Le flou il vient du fait qu’on priorise la rentabilité de l’entreprise sur la santé et la sécurité, non seulement des salariés, mais y compris, si ces salariés sont dans des secteurs essentiels en ce moment, on met en péril leur sécurité ; on va mettre en péril la santé et la sécurité de toute la population. Donc il faut sécuriser complètement tout ce qui est essentiel en ce moment. Les premiers quinze jours de confinement, la priorité doit être à mettre tous les moyens pour qu’on sécurise vraiment. Quand un salarié est inquiet pour sa santé, c’est parfaitement légitime ! Donc il faut surtout faire en sorte qu’il ne le soit pas. Pour cela, il faut que concrètement la sécurité et la santé soient assurées.
J’entends, vous ouvrez grand le parapluie, vous défendez les salariés. Quand on regarde ce qui s’est passé en Italie, les syndicats et patronats ont trouvé assez rapidement un accord pour sécuriser les conditions de travail. Ce même accord, la CFDT et le Medef aimeraient bien qu’il soit retransposé en France. Je lis Le Figaro, qui dit « La CGT et FO ne veulent pas le signer ».

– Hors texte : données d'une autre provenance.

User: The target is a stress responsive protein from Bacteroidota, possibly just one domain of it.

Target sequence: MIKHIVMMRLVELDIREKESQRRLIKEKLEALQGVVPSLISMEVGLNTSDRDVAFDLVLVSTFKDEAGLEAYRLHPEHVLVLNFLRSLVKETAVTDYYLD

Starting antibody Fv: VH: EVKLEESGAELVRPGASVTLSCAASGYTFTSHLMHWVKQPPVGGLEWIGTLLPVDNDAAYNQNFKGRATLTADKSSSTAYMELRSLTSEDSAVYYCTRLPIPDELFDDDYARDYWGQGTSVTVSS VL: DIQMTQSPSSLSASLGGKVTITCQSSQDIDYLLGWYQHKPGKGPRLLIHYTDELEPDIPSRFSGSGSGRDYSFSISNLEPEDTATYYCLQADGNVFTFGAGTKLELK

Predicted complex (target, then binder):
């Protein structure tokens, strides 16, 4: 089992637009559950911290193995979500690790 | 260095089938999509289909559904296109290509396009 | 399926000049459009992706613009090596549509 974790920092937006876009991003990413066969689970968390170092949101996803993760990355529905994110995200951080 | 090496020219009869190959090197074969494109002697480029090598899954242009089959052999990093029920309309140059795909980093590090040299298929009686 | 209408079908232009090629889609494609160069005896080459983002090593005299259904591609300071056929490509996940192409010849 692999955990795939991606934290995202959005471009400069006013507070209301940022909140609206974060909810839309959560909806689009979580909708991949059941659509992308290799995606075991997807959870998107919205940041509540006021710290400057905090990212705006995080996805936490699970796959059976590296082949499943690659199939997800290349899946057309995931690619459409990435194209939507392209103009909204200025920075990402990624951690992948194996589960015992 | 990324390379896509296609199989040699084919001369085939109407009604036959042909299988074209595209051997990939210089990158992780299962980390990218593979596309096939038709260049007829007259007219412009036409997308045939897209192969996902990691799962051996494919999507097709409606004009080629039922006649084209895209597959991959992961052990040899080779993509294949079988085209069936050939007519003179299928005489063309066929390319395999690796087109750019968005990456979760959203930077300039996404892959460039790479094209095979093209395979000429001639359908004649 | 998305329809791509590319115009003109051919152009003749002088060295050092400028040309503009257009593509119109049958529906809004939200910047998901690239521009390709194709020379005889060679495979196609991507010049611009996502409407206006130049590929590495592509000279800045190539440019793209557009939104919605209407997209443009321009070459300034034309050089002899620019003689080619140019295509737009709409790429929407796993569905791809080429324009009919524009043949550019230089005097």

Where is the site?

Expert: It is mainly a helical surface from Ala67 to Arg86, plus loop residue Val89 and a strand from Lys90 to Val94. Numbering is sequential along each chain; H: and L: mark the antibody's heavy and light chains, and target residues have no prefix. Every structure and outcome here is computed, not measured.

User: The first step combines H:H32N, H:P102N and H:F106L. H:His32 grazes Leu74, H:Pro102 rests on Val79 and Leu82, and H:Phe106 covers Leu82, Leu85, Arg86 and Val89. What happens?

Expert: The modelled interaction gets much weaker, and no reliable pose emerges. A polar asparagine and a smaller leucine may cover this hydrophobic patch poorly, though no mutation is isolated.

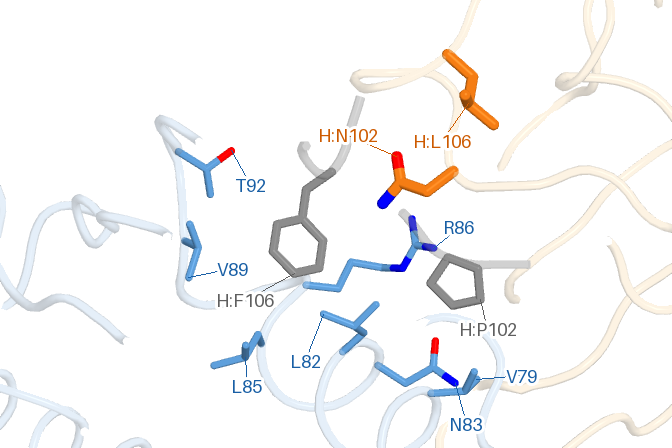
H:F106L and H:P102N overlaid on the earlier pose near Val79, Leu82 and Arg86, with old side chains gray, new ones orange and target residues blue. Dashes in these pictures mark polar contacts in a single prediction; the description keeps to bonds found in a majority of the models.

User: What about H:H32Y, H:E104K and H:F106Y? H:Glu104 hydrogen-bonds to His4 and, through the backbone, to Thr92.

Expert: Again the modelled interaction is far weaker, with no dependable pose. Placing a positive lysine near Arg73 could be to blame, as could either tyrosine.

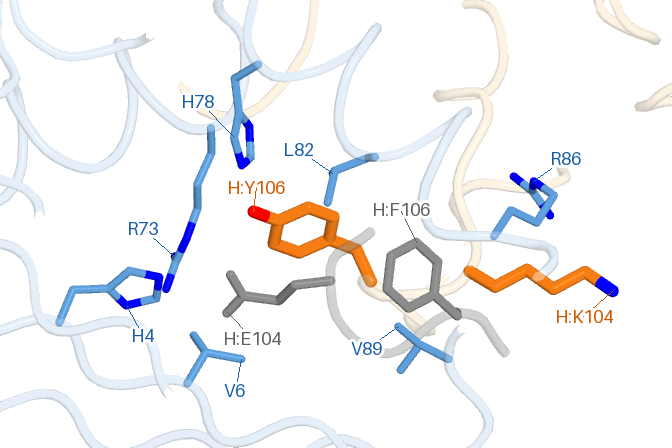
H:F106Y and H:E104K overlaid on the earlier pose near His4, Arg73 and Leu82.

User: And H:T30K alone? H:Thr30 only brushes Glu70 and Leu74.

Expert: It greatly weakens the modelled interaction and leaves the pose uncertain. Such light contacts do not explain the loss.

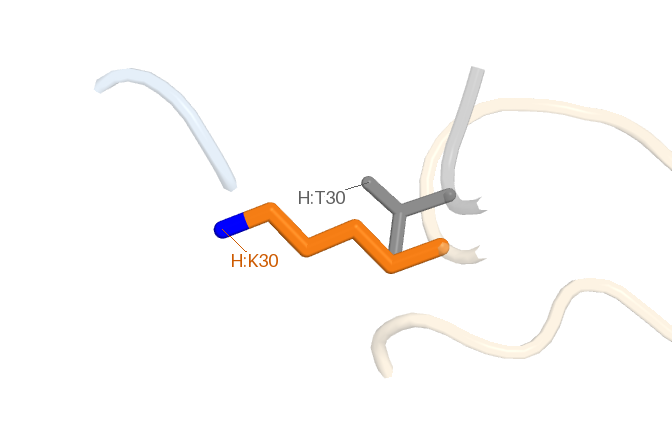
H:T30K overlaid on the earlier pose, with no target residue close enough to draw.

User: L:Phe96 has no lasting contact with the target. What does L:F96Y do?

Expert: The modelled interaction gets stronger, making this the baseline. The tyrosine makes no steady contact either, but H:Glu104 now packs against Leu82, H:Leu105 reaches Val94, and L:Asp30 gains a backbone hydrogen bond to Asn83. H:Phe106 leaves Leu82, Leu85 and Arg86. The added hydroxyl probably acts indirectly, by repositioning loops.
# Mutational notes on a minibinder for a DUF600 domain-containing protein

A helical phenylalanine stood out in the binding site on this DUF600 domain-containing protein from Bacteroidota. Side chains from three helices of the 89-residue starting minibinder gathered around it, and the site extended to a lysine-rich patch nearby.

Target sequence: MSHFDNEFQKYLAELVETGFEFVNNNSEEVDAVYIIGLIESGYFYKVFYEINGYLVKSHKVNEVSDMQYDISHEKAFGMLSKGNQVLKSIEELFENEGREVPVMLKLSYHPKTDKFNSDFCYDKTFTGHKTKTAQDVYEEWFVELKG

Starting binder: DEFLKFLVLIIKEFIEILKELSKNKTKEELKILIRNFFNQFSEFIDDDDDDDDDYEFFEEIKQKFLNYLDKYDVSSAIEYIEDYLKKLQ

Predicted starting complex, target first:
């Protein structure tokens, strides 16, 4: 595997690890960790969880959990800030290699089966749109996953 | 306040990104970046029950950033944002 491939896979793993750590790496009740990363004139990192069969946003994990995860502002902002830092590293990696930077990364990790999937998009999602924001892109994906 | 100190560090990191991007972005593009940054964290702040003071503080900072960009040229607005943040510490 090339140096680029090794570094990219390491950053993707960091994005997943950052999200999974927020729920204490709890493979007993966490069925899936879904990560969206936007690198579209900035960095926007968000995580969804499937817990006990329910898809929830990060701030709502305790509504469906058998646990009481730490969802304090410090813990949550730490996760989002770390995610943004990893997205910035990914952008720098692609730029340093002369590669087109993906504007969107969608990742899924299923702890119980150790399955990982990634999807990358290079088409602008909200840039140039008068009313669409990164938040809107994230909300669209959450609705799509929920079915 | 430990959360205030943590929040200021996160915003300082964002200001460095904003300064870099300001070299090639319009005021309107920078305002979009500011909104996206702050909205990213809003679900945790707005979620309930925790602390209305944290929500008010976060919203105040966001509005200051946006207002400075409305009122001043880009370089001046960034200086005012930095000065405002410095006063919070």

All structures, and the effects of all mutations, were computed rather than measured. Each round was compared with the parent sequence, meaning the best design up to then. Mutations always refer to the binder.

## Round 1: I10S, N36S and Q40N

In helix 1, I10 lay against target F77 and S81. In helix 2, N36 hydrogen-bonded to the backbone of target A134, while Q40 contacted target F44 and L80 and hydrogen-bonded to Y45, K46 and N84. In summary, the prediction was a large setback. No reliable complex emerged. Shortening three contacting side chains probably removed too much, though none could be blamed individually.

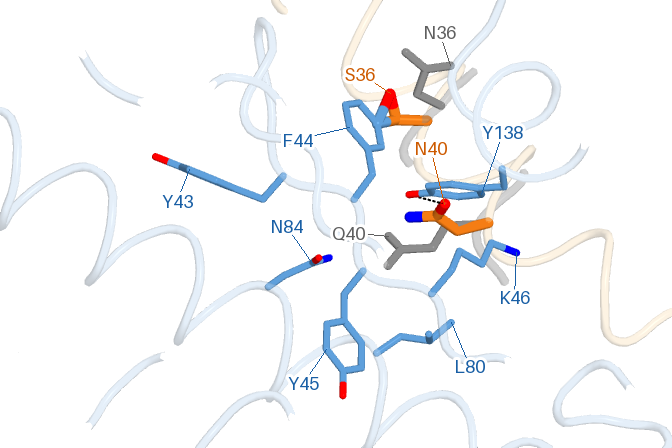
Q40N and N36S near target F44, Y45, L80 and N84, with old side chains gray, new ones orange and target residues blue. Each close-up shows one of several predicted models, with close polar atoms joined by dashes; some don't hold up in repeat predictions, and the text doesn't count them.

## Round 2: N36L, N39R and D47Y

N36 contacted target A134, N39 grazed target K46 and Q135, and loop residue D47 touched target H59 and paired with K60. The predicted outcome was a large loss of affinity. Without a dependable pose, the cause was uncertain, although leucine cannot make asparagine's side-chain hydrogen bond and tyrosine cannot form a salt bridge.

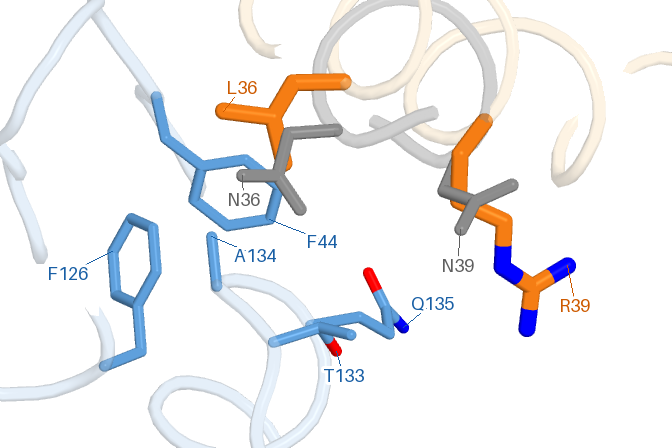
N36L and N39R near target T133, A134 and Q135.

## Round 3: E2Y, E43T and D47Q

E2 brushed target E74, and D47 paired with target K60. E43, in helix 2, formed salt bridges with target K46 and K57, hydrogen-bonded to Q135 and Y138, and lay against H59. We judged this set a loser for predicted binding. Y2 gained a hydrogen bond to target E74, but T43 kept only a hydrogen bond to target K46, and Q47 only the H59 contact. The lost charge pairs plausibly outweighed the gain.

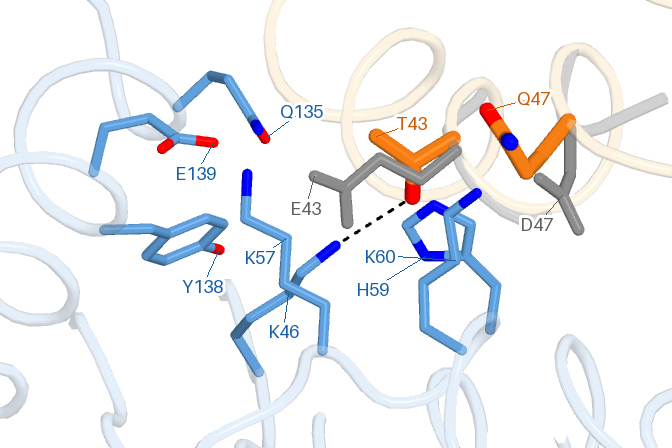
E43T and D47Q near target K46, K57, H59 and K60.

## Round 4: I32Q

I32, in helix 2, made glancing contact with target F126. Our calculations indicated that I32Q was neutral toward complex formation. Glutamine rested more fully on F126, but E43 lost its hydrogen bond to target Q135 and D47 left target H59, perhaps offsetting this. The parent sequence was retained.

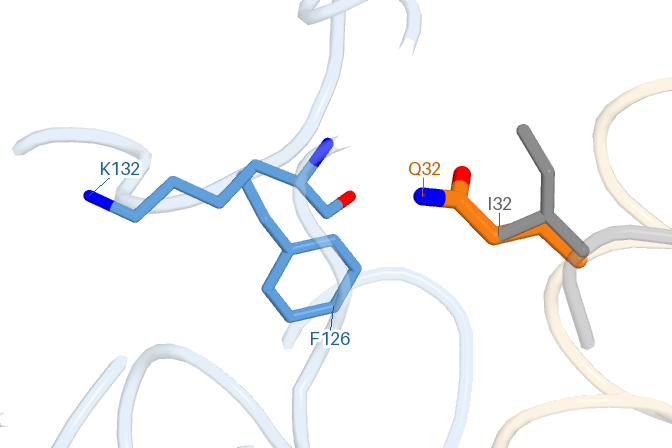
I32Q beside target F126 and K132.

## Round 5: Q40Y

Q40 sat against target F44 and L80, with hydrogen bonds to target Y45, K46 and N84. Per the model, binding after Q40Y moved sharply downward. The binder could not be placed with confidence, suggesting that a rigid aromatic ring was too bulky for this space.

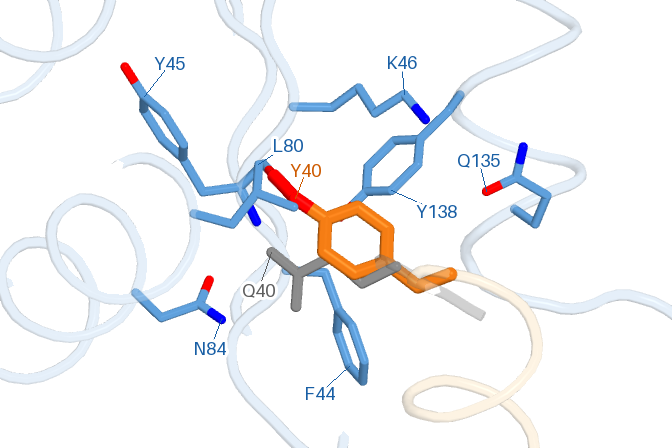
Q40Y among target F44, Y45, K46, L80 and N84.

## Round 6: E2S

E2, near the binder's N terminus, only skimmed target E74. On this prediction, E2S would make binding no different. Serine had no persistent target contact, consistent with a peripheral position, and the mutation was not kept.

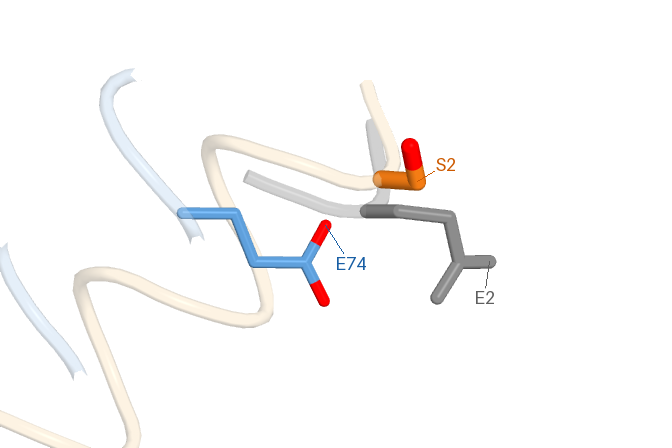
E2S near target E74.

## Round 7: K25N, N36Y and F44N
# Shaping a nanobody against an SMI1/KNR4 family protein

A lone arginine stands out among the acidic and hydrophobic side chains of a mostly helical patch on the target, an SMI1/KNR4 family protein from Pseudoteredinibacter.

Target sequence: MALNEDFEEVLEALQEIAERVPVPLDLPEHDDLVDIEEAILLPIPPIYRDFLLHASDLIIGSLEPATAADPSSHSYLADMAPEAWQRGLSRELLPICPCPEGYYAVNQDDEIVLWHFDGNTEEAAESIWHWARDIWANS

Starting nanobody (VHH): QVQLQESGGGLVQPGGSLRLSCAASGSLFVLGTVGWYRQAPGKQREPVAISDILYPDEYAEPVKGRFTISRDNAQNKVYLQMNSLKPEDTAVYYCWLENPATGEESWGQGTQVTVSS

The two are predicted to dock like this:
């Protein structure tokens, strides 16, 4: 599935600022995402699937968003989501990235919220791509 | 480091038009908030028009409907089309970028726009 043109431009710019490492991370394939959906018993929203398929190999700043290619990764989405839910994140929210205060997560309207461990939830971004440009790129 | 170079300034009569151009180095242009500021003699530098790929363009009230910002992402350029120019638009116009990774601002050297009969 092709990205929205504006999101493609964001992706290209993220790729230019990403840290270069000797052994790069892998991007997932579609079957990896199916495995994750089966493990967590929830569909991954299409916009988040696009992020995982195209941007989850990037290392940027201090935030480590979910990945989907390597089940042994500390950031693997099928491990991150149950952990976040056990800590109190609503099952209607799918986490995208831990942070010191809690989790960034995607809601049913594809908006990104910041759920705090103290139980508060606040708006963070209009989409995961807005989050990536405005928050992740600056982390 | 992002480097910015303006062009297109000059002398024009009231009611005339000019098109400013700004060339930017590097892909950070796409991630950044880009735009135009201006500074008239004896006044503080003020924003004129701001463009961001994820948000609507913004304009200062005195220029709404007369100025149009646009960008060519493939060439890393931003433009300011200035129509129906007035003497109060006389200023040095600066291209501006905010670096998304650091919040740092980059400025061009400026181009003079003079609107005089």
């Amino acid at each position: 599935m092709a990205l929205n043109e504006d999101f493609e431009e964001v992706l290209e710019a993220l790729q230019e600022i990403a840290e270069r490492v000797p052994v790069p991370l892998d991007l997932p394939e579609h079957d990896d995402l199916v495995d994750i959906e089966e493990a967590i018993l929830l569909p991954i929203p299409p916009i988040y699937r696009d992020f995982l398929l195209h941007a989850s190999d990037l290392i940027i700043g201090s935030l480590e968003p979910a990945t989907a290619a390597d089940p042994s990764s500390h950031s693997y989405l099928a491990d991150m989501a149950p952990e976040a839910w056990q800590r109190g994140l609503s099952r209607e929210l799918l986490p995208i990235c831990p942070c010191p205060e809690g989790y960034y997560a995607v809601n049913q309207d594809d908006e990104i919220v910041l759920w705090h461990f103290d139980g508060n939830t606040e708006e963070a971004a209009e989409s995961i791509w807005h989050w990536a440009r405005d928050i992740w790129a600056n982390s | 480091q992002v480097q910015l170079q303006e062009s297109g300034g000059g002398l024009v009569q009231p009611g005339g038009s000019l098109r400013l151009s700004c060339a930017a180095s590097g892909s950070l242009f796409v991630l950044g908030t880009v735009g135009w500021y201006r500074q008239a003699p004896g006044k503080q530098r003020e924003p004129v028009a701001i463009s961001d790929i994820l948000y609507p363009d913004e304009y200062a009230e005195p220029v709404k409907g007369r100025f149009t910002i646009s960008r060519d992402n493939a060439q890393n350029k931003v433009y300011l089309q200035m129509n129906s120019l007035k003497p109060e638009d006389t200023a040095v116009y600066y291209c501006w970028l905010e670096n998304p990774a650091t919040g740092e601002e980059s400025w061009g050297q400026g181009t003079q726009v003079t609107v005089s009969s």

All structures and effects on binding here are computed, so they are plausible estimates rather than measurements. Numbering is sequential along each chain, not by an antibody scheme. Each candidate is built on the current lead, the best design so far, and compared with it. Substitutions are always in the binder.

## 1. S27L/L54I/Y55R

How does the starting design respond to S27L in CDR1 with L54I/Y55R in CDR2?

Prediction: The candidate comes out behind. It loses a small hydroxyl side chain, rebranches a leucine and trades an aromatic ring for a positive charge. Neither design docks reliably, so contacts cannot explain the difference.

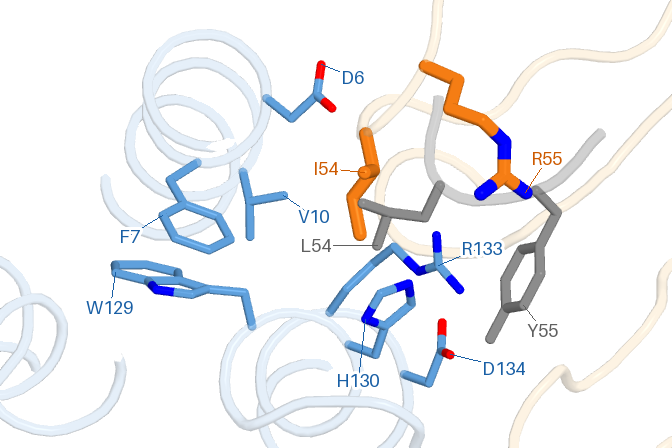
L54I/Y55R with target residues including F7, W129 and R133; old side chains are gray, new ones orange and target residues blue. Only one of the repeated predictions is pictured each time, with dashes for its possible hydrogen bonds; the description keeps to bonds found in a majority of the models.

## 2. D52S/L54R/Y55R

Le Figaro il écrit avant que se passent les choses. La question n’était pas de signer un accord de type italien, parce que l’accord en Italie il a pour objectif d’édicter des règles que l’état (parce que l’organisation est beaucoup plus régionalisée au plan national) n’est pas capable de mettre en œuvre. Hier, nous avons réuni les 3 organisations patronales et les 5 organisations syndicales, de 18h à 21h, nous nous sommes mis d’accord sur un relevé de notre réunion qui dit des choses importantes. Premièrement, nous sommes attachés à notre liberté de comportement. Nous ne sommes pas des supplétifs des pouvoirs publics. Par contre, nous appelons les pouvoirs publics à mettre en œuvre avec les entreprises tous les moyens indispensables à la protection de la santé et la sécurité des salariés devant travailler, ça c’est la priorité ! Nous insistons sur l’importance dans ce contexte du dialogue social et de la négociation collective. Il faut que dans toutes les entreprises, à tous les niveaux, on réunisse les comités sociaux économiques, les commissions qui représentent les salariés à travers leurs délégués élus, y compris dans les très petites entreprises. On va mobiliser les instances de dialogue social, pour examiner justement tous les points de difficultés, les faire remonter et demander à ce que des solutions soient apportées. Bien évidemment, on a hier soir, salué l’engagement de tous les agents des services publics, de tous les salariés qui sont mobilisés en ce moment, dans le secteur de la santé et y compris en matière de continuité d’approvisionnement.
Yves Veyrier on évoque l’idée d’une prime Macron bis, une prime qui serait versée aux salariés qui doivent occuper leur poste. Vous en pensez quoi ?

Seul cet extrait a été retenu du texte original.